Not long ago, Apple (AAPL) was the toast of the market, as investors anticipated a strong launch for this year's fall iPhone lineup.
In August, the smartphone maker became the first publicly traded U.S. company to reach $1 trillion in market value. Through early October, its shares were up nearly 40% on the year.
And then it all fell apart.
On Nov. 1, Apple reported fourth-quarter earnings per share of $2.91 on revenue of $62.9 billion. That exceeded consensus estimates for EPS of $2.78, and revenue of $61.46 billion, according to FactSet. But the company's guidance for sales for the December quarter, critical because of holiday sales, fell short of Wall Street expectations. Apple forecasted fiscal first-quarter sales of $89 billion to $93 billion, versus the average analyst projection of $93.02 billion.
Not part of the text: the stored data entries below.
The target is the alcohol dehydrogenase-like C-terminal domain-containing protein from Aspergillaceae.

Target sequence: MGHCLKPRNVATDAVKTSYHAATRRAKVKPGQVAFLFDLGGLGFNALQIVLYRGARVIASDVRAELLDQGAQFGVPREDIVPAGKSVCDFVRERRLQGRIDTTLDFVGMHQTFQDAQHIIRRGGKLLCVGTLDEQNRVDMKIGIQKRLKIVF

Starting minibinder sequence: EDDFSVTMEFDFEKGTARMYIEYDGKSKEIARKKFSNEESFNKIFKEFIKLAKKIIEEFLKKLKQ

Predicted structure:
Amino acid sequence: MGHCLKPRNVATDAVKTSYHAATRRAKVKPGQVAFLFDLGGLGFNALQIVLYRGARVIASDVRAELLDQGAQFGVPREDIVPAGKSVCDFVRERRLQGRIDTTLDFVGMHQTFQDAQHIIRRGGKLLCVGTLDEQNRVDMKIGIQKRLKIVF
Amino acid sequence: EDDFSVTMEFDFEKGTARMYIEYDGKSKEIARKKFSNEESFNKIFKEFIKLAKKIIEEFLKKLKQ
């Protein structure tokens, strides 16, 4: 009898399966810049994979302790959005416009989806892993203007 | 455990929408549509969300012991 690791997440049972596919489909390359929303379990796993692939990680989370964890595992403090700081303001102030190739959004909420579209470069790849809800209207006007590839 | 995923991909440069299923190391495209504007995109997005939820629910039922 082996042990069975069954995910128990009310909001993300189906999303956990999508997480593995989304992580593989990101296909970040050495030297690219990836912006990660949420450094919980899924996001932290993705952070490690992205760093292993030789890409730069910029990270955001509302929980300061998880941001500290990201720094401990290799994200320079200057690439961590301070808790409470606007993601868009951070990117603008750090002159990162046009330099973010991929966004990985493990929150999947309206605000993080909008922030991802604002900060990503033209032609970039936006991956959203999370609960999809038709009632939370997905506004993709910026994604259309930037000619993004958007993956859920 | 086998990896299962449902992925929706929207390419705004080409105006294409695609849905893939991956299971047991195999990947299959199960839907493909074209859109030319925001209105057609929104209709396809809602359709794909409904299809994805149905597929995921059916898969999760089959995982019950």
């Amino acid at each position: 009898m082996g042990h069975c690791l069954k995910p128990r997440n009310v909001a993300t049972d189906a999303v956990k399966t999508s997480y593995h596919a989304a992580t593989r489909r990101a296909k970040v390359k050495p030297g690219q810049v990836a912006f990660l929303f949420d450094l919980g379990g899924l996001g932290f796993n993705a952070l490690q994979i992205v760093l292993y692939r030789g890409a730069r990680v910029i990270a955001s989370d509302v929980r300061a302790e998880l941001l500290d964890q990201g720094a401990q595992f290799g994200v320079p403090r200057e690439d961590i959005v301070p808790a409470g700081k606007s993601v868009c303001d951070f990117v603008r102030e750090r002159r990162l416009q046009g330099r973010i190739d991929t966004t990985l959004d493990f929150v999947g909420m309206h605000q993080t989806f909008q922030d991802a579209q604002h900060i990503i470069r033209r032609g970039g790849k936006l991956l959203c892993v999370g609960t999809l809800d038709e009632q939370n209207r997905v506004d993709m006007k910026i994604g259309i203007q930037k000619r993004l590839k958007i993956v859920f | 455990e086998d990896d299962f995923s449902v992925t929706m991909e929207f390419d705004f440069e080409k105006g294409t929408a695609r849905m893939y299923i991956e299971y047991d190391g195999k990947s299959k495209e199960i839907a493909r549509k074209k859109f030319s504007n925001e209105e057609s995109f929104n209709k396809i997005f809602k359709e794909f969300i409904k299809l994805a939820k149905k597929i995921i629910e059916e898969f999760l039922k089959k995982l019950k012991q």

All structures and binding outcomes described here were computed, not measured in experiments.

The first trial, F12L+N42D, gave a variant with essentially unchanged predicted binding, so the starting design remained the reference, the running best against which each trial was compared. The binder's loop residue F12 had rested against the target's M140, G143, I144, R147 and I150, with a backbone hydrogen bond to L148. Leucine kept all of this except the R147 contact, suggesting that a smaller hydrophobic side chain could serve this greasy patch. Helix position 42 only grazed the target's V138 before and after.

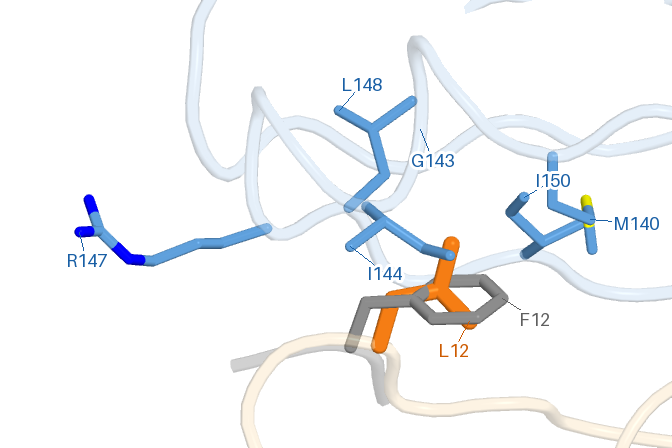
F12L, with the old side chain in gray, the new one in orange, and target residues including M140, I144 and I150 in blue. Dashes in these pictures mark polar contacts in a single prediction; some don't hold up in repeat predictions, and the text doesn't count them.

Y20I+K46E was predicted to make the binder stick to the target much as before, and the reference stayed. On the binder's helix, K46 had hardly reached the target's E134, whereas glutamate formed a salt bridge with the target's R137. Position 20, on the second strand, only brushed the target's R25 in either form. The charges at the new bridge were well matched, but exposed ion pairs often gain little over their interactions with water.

Then, as it discussed the results for the September quarter on its conference call, Apple threw in a surprise: The company said it would no longer offer unit sales data for its products, starting with the current quarter.
The news spurred some analysts to wonder if the lack of transparency presaged weaker iPhone sales. Apple stock declined 6.6% the day after the earnings report.
And it kept falling. Heading into Christmas Day, Apple had dropped nearly 30% since the end of October, as concerns mounted about weak demand for the newest iPhone models, amid guidance warnings from several component suppliers.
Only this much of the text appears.